## EXERCISE DETAILS
Check every line below for the word "before" and copy each one that has it.
Segment Start: AVAILABLE DATA
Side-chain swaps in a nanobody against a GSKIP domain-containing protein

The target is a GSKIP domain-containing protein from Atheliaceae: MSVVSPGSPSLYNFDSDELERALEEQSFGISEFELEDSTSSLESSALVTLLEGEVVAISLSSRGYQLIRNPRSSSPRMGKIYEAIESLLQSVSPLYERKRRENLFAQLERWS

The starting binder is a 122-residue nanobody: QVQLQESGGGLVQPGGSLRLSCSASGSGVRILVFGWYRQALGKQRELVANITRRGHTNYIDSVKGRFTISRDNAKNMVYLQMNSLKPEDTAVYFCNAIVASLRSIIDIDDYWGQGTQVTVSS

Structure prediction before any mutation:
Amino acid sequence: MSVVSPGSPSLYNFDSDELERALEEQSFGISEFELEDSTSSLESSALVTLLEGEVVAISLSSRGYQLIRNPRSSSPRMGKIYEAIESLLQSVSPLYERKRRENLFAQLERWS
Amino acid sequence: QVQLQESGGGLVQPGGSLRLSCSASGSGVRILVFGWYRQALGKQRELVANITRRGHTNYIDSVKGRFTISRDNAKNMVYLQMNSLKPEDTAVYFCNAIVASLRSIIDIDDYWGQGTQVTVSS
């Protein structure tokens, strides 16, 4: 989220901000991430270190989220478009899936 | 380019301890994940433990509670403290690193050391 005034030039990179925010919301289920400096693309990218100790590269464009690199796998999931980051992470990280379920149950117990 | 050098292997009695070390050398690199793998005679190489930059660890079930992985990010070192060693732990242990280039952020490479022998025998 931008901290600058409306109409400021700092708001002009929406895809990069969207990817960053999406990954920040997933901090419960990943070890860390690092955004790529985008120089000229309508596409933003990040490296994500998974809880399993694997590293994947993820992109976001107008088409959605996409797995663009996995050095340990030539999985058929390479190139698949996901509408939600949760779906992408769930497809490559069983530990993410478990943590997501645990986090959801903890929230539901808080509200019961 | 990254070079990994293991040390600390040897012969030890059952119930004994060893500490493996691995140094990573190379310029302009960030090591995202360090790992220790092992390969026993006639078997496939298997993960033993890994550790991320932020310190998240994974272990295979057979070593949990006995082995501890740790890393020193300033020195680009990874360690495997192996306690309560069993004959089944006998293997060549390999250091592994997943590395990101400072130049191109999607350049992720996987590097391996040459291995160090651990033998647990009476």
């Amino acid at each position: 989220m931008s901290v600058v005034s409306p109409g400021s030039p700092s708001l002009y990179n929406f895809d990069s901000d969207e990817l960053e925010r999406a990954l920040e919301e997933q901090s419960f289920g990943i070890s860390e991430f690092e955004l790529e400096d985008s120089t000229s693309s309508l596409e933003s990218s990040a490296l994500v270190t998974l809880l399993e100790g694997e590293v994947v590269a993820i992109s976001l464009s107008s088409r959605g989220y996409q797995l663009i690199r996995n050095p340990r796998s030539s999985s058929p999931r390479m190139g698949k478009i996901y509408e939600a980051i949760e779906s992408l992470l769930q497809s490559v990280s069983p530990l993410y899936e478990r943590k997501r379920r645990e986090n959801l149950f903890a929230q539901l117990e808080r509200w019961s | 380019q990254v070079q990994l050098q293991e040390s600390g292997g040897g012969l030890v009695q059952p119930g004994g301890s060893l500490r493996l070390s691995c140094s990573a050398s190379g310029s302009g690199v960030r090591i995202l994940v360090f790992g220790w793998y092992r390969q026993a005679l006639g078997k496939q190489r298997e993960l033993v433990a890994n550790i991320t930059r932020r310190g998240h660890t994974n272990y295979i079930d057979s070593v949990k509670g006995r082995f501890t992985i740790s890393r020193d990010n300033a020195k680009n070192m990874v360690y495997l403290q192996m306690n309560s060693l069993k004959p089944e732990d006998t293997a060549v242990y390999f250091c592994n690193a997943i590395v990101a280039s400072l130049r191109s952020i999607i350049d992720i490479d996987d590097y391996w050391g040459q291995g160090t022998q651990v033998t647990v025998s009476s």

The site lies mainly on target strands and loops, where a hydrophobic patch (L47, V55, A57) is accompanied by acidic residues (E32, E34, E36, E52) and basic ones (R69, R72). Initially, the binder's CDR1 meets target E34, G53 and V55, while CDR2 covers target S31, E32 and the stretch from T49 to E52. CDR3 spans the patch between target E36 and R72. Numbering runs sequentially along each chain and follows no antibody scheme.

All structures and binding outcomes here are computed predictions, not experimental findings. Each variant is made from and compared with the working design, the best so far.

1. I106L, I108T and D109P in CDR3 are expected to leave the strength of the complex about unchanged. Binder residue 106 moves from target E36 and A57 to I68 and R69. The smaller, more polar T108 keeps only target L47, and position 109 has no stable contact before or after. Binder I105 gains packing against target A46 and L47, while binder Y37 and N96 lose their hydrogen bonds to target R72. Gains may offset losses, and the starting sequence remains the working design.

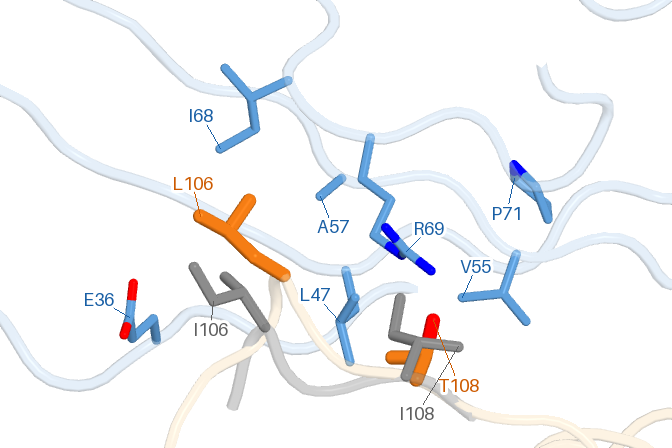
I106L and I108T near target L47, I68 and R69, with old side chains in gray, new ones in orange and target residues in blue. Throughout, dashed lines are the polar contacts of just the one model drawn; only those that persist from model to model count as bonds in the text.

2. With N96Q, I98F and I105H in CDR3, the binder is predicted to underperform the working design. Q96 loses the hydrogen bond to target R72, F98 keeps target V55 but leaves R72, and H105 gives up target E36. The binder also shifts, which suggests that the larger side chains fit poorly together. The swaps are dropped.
Segment End: AVAILABLE DATA
## RESPONSE FOR THIS EXERCISE
Structure prediction before any mutation:
1. I106L, I108T and D109P in CDR3 are expected to leave the strength of the complex about unchanged. Binder residue 106 moves from target E36 and A57 to I68 and R69. The smaller, more polar T108 keeps only target L47, and position 109 has no stable contact before or after. Binder I105 gains packing against target A46 and L47, while binder Y37 and N96 lose their hydrogen bonds to target R72. Gains may offset losses, and the starting sequence remains the working design.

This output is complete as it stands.